RAW DATA:
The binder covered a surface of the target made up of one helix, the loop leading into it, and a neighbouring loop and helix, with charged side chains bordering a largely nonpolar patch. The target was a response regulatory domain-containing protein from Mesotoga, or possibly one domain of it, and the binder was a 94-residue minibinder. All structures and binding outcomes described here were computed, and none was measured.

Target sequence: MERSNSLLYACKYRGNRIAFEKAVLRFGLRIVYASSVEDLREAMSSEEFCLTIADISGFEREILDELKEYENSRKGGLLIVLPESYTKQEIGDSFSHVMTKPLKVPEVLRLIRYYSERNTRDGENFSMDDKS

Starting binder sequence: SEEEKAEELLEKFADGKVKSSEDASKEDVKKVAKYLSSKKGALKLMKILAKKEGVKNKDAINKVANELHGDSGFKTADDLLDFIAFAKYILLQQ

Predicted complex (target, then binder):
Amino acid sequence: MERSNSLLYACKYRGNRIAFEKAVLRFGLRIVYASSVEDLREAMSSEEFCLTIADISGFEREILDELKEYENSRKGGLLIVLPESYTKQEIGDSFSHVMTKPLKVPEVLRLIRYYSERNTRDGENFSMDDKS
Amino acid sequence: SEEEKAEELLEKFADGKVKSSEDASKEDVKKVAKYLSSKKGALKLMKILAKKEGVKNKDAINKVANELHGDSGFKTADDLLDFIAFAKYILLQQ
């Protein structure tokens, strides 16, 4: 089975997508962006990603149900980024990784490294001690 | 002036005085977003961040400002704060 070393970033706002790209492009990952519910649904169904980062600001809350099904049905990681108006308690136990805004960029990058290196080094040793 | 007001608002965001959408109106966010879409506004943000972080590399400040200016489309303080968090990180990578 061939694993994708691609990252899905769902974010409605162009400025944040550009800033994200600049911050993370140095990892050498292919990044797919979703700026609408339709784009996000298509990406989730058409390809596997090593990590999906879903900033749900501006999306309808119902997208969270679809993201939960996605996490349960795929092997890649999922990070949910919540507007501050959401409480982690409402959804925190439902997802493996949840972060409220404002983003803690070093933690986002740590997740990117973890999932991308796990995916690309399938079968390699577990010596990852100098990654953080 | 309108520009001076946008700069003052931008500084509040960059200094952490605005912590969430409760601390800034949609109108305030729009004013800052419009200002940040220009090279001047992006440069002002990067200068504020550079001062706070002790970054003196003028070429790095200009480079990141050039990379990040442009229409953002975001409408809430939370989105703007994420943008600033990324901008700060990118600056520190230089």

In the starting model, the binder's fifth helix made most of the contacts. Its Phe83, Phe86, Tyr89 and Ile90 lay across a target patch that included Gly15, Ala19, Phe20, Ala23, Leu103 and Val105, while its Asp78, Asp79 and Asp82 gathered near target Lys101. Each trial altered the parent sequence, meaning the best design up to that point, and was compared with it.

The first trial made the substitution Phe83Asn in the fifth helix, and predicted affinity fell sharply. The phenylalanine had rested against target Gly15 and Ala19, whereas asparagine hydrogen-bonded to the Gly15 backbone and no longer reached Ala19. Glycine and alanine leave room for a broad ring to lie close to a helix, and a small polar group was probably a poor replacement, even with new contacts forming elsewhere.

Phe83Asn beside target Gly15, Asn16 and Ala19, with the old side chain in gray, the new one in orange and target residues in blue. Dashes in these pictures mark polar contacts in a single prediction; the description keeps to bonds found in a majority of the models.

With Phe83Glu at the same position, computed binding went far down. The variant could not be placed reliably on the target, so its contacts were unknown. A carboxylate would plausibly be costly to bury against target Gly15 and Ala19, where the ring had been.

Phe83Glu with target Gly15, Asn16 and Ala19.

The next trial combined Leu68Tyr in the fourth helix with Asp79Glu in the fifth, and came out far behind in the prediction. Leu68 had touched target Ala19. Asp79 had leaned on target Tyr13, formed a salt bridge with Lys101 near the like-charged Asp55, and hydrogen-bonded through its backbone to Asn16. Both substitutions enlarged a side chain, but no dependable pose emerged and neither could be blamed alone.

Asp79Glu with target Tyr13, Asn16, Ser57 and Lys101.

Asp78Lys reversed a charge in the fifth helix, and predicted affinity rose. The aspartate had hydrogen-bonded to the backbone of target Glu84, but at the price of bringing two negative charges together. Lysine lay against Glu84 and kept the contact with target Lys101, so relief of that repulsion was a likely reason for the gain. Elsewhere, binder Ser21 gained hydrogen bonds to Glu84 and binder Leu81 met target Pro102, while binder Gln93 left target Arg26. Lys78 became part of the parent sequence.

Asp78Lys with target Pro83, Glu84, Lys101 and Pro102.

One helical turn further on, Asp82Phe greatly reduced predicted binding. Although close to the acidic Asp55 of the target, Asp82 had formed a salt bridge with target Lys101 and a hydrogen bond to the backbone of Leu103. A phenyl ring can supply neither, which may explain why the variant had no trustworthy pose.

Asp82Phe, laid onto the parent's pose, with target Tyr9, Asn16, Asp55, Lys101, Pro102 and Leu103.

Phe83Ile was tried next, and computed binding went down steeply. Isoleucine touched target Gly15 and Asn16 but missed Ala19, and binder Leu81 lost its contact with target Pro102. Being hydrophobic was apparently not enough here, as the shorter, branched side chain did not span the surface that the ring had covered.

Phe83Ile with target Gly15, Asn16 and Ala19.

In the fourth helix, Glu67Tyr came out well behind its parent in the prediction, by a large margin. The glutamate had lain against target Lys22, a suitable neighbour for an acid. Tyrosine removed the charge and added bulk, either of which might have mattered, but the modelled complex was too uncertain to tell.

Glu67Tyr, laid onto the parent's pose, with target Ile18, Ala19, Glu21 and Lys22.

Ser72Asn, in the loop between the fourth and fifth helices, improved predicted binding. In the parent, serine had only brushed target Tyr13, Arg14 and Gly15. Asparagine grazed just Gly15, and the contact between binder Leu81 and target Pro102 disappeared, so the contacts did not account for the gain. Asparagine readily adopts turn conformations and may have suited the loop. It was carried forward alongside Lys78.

PROBLEM TO WORK ON: Precisely as given, transcribe all of the entries above.

YOUR RESPONSE:
The binder covered a surface of the target made up of one helix, the loop leading into it, and a neighbouring loop and helix, with charged side chains bordering a largely nonpolar patch. The target was a response regulatory domain-containing protein from Mesotoga, or possibly one domain of it, and the binder was a 94-residue minibinder. All structures and binding outcomes described here were computed, and none was measured.

Target sequence: MERSNSLLYACKYRGNRIAFEKAVLRFGLRIVYASSVEDLREAMSSEEFCLTIADISGFEREILDELKEYENSRKGGLLIVLPESYTKQEIGDSFSHVMTKPLKVPEVLRLIRYYSERNTRDGENFSMDDKS

Starting binder sequence: SEEEKAEELLEKFADGKVKSSEDASKEDVKKVAKYLSSKKGALKLMKILAKKEGVKNKDAINKVANELHGDSGFKTADDLLDFIAFAKYILLQQ

Predicted complex (target, then binder):
Amino acid sequence: MERSNSLLYACKYRGNRIAFEKAVLRFGLRIVYASSVEDLREAMSSEEFCLTIADISGFEREILDELKEYENSRKGGLLIVLPESYTKQEIGDSFSHVMTKPLKVPEVLRLIRYYSERNTRDGENFSMDDKS
Amino acid sequence: SEEEKAEELLEKFADGKVKSSEDASKEDVKKVAKYLSSKKGALKLMKILAKKEGVKNKDAINKVANELHGDSGFKTADDLLDFIAFAKYILLQQ
């Protein structure tokens, strides 16, 4: 089975997508962006990603149900980024990784490294001690 | 002036005085977003961040400002704060 070393970033706002790209492009990952519910649904169904980062600001809350099904049905990681108006308690136990805004960029990058290196080094040793 | 007001608002965001959408109106966010879409506004943000972080590399400040200016489309303080968090990180990578 061939694993994708691609990252899905769902974010409605162009400025944040550009800033994200600049911050993370140095990892050498292919990044797919979703700026609408339709784009996000298509990406989730058409390809596997090593990590999906879903900033749900501006999306309808119902997208969270679809993201939960996605996490349960795929092997890649999922990070949910919540507007501050959401409480982690409402959804925190439902997802493996949840972060409220404002983003803690070093933690986002740590997740990117973890999932991308796990995916690309399938079968390699577990010596990852100098990654953080 | 309108520009001076946008700069003052931008500084509040960059200094952490605005912590969430409760601390800034949609109108305030729009004013800052419009200002940040220009090279001047992006440069002002990067200068504020550079001062706070002790970054003196003028070429790095200009480079990141050039990379990040442009229409953002975001409408809430939370989105703007994420943008600033990324901008700060990118600056520190230089």

In the starting model, the binder's fifth helix made most of the contacts. Its Phe83, Phe86, Tyr89 and Ile90 lay across a target patch that included Gly15, Ala19, Phe20, Ala23, Leu103 and Val105, while its Asp78, Asp79 and Asp82 gathered near target Lys101. Each trial altered the parent sequence, meaning the best design up to that point, and was compared with it.

The first trial made the substitution Phe83Asn in the fifth helix, and predicted affinity fell sharply. The phenylalanine had rested against target Gly15 and Ala19, whereas asparagine hydrogen-bonded to the Gly15 backbone and no longer reached Ala19. Glycine and alanine leave room for a broad ring to lie close to a helix, and a small polar group was probably a poor replacement, even with new contacts forming elsewhere.

Phe83Asn beside target Gly15, Asn16 and Ala19, with the old side chain in gray, the new one in orange and target residues in blue. Dashes in these pictures mark polar contacts in a single prediction; the description keeps to bonds found in a majority of the models.

With Phe83Glu at the same position, computed binding went far down. The variant could not be placed reliably on the target, so its contacts were unknown. A carboxylate would plausibly be costly to bury against target Gly15 and Ala19, where the ring had been.

Phe83Glu with target Gly15, Asn16 and Ala19.

The next trial combined Leu68Tyr in the fourth helix with Asp79Glu in the fifth, and came out far behind in the prediction. Leu68 had touched target Ala19. Asp79 had leaned on target Tyr13, formed a salt bridge with Lys101 near the like-charged Asp55, and hydrogen-bonded through its backbone to Asn16. Both substitutions enlarged a side chain, but no dependable pose emerged and neither could be blamed alone.

Asp79Glu with target Tyr13, Asn16, Ser57 and Lys101.

Asp78Lys reversed a charge in the fifth helix, and predicted affinity rose. The aspartate had hydrogen-bonded to the backbone of target Glu84, but at the price of bringing two negative charges together. Lysine lay against Glu84 and kept the contact with target Lys101, so relief of that repulsion was a likely reason for the gain. Elsewhere, binder Ser21 gained hydrogen bonds to Glu84 and binder Leu81 met target Pro102, while binder Gln93 left target Arg26. Lys78 became part of the parent sequence.

Asp78Lys with target Pro83, Glu84, Lys101 and Pro102.

One helical turn further on, Asp82Phe greatly reduced predicted binding. Although close to the acidic Asp55 of the target, Asp82 had formed a salt bridge with target Lys101 and a hydrogen bond to the backbone of Leu103. A phenyl ring can supply neither, which may explain why the variant had no trustworthy pose.

Asp82Phe, laid onto the parent's pose, with target Tyr9, Asn16, Asp55, Lys101, Pro102 and Leu103.

Phe83Ile was tried next, and computed binding went down steeply. Isoleucine touched target Gly15 and Asn16 but missed Ala19, and binder Leu81 lost its contact with target Pro102. Being hydrophobic was apparently not enough here, as the shorter, branched side chain did not span the surface that the ring had covered.

Phe83Ile with target Gly15, Asn16 and Ala19.

In the fourth helix, Glu67Tyr came out well behind its parent in the prediction, by a large margin. The glutamate had lain against target Lys22, a suitable neighbour for an acid. Tyrosine removed the charge and added bulk, either of which might have mattered, but the modelled complex was too uncertain to tell.

Glu67Tyr, laid onto the parent's pose, with target Ile18, Ala19, Glu21 and Lys22.

Ser72Asn, in the loop between the fourth and fifth helices, improved predicted binding. In the parent, serine had only brushed target Tyr13, Arg14 and Gly15. Asparagine grazed just Gly15, and the contact between binder Leu81 and target Pro102 disappeared, so the contacts did not account for the gain. Asparagine readily adopts turn conformations and may have suited the loop. It was carried forward alongside Lys78.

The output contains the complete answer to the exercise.